Most of the DRBGs are pretty slow when requesting small reads of data. You have to read about 40–50 bytes or more before any of them become competitive with the default PRNG algorithms, largely due to the latter's use of caching. Even then, it's only the Hash and CTR DRBGs without prediction resistance that achieve a decent throughput. Prediction resistance causes the PRNG to re-seed after every operation, which involves a lot of additional processing in all of the DRBG designs. It may be better to disable prediction resistance at the DRBG level and instead to manually re-seed the DRBG periodically in application code.
The worst offender by far is HMAC_DRBG. It is much slower than Hash_DRBG, which is surprising because HMAC is just a hash function applied twice, roughly: H(k1 + H(k2 + data))
. In the worst case we'd expect this to be roughly half the speed of the raw hash function.

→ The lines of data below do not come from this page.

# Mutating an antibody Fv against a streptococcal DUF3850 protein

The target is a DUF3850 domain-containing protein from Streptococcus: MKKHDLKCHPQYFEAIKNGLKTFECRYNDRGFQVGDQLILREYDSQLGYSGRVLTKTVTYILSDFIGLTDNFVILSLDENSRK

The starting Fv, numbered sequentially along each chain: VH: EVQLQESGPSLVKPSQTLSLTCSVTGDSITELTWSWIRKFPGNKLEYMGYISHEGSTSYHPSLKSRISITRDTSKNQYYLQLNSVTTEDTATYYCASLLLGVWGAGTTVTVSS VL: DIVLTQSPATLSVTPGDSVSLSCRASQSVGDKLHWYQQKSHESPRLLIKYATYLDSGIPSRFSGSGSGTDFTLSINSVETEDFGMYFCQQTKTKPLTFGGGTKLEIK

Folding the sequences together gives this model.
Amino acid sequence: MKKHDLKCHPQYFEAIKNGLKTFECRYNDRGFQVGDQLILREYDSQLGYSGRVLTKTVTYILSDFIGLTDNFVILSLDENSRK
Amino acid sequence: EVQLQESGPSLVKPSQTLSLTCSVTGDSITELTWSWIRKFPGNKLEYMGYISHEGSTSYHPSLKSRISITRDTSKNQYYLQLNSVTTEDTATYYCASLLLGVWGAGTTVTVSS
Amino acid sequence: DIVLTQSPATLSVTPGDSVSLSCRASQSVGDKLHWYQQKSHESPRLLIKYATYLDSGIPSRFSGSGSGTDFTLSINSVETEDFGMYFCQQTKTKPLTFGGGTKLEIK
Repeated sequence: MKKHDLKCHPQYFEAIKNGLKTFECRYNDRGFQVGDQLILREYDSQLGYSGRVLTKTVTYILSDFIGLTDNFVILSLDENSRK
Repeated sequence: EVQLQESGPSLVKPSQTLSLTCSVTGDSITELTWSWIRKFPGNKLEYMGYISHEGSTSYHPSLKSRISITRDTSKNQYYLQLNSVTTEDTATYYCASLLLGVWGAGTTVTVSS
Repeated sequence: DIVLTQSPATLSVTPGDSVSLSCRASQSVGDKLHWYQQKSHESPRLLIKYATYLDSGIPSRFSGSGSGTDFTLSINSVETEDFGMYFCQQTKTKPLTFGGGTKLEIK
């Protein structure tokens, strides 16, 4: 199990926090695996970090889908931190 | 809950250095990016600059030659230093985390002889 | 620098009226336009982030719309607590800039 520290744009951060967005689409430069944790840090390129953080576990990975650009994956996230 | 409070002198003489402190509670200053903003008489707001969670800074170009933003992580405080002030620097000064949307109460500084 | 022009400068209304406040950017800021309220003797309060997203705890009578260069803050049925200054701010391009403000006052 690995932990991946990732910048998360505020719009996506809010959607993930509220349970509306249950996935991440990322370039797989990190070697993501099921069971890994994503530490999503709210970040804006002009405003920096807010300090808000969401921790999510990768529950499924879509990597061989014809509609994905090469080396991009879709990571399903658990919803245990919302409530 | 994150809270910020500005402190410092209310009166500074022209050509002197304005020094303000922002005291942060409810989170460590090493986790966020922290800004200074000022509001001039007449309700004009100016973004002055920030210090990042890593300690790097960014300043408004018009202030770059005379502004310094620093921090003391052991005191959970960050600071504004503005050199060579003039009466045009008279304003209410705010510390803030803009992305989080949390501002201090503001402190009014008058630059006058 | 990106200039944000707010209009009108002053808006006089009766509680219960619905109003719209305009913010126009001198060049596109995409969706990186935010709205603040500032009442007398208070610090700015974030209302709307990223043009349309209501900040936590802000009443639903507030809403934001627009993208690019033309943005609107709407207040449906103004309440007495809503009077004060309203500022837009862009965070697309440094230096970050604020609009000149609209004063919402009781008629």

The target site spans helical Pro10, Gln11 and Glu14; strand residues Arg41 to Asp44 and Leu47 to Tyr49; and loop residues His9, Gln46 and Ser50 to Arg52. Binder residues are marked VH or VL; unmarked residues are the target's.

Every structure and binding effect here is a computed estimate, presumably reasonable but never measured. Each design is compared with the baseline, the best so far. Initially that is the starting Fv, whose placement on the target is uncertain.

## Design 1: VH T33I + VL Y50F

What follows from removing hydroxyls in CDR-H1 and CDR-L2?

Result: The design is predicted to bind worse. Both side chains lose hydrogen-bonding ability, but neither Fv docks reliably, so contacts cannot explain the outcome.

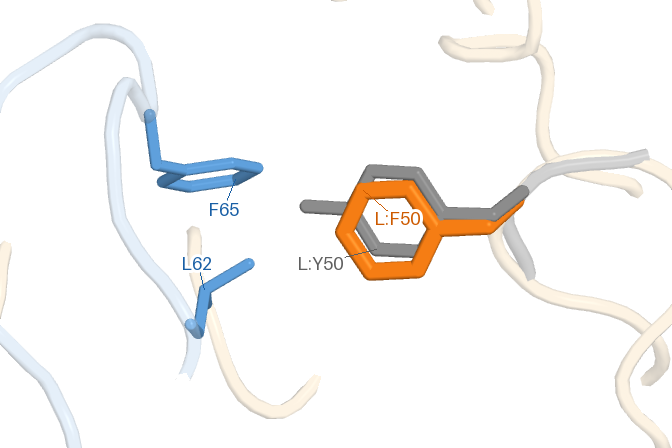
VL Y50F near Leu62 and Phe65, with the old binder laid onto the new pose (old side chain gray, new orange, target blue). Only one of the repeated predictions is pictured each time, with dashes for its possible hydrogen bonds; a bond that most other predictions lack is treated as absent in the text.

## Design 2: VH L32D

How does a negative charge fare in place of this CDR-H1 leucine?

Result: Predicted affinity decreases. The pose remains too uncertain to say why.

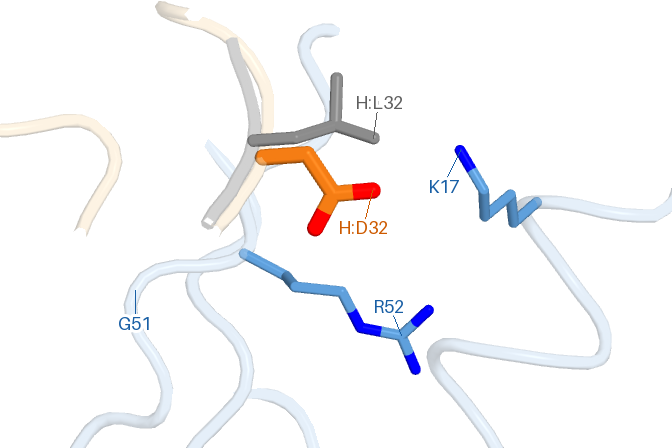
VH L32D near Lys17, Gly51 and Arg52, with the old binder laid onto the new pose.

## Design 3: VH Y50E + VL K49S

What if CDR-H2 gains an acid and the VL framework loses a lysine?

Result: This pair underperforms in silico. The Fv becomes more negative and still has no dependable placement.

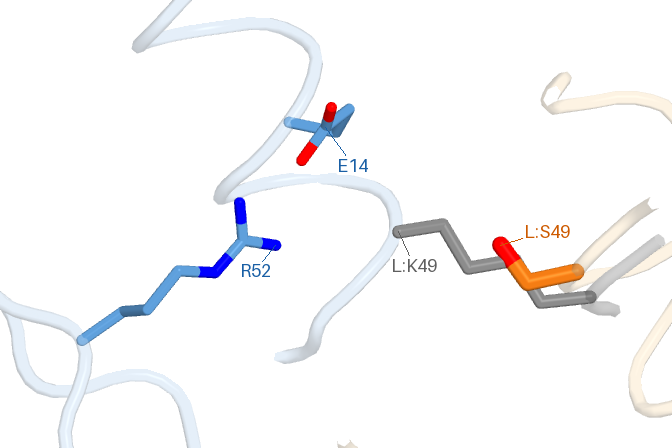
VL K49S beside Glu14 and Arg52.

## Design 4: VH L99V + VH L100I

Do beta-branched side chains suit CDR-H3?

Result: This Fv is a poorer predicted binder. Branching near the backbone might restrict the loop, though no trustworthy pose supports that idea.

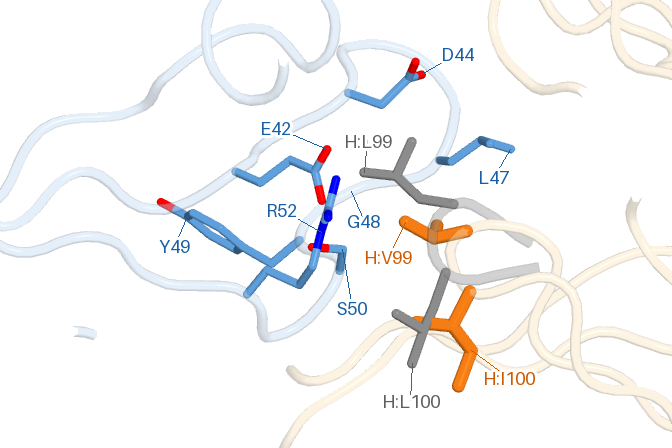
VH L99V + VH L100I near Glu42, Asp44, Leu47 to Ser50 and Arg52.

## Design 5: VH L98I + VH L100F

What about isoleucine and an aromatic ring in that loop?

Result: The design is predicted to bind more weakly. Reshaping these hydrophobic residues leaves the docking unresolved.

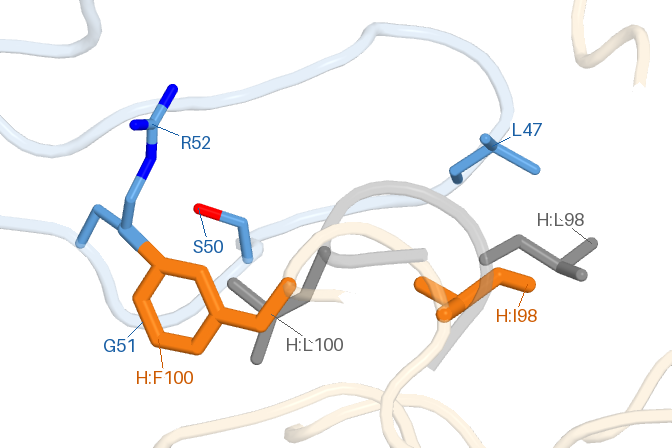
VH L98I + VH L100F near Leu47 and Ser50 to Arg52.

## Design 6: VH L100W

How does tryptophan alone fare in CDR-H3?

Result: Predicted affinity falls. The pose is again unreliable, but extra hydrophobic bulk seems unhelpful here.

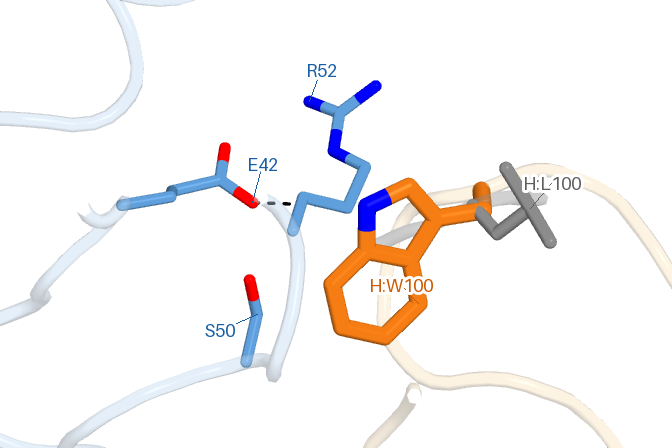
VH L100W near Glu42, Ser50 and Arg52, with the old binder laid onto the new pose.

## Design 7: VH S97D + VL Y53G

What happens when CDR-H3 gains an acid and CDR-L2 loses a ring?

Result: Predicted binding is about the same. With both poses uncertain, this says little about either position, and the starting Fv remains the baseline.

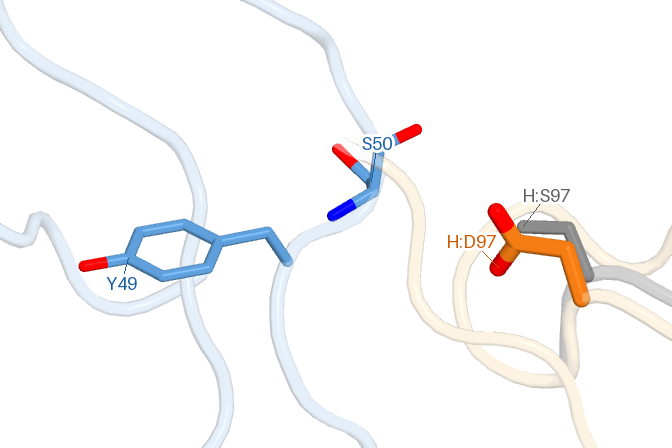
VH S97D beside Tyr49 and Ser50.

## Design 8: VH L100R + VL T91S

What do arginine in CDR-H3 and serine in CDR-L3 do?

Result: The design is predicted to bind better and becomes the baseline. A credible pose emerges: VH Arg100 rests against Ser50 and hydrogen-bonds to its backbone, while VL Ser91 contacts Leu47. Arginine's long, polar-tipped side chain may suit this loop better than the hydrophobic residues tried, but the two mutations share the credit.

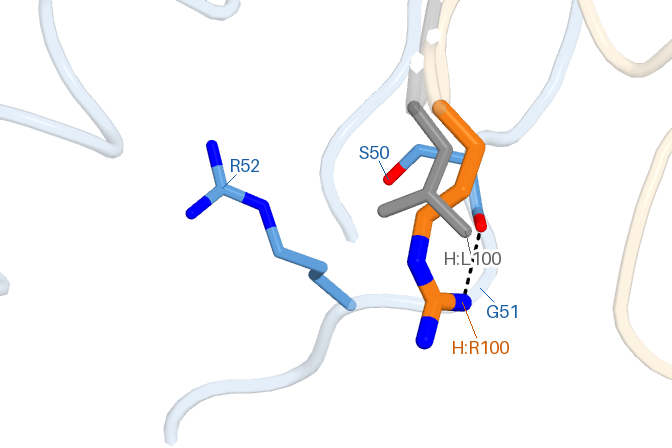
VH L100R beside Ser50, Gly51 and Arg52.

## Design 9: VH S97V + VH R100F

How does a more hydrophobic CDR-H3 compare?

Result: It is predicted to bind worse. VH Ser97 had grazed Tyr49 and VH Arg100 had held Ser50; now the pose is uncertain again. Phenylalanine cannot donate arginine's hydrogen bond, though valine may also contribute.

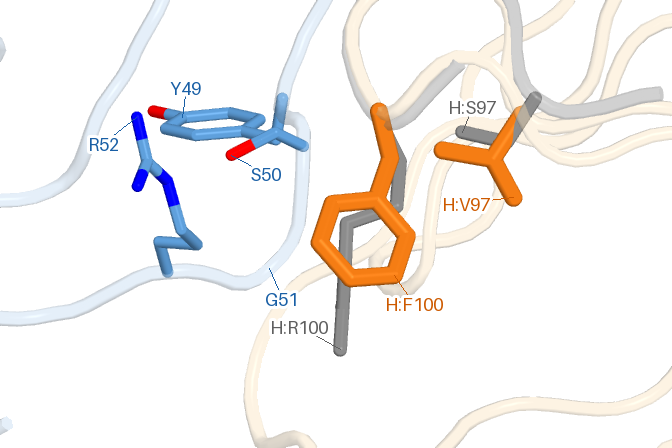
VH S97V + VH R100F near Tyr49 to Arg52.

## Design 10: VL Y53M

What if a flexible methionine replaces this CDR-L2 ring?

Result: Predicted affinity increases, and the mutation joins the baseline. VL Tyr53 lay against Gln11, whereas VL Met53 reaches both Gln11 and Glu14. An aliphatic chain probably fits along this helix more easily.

But the results show that HMAC_DRBG is much worse than that. In Hash_DRBG, the happy path through the generate code will call the hash function exactly twice. For HMAC_DRBG, however, there will be at least three calls to HMAC, so 6 calls to the hash function. For SHA-512, the results for HMAC_DRBG are approximately 3x slower than Hash_DRBG, so that would make sense. For SHA-256, it can be up to 6x slower though, and the gap for both widens as the data size increases. Whatever the reason for this, it's clear that although HMAC_DRBG appears to be the most robust design it is by far the slowest, never achieving more than about 45MB/s throughput in these tests.
Conclusions
So what can we conclude from all this? Firstly, unless you need to use a NIST-approved PRNG design, there are probably faster options available. Avoiding an in-process DRBG entirely is a good option and going straight to the operating system random device is typically much faster than anything else. Java developers are often advised to avoid SecureRandom.generateSeed()
but it is likely both the highest performance and best quality source of randomness. (So long as you are not using a blocking entropy source).
Depending on your threat model, you may also want to consider caching a small amount of random data in a buffer to avoid the overhead of many small reads to the PRNG, regardless of the algorithm.
Of the NIST-specific DRBGs, Hash_DRBG and CTR_DRBG are significantly faster than HMAC_DRBG, with SHA-512 looking like a clear winner on 64-bit machines. Prediction resistance comes with a significant performance penalty, especially for small reads, so consider disabling it and re-seeding the PRNG periodically from application code instead.
Despite its sluggish performance, unless you actually need very high throughput rates, the performance of HMAC_DRBG is likely to be adequate for many uses. In my opinion it is the most robust-looking of the designs: it uses HMAC in a very conventional way, which is not so true of the other options.
Other community news
I was interviewed on the cryptography.fm podcast about Psychic Signatures - the bug in Java's ECDSA signature validation I discovered last year. Check it out and the previous episodes of the podcast, which covers some great topics.
A new draft of Dan Boneh and Victor Shoup's Graduate Course in Applied Cryptography was published. Read the discussion on Reddit.
The next edition of the OAuth Security Workshop will be August 22-24, 2023, Royal Holloway University, London.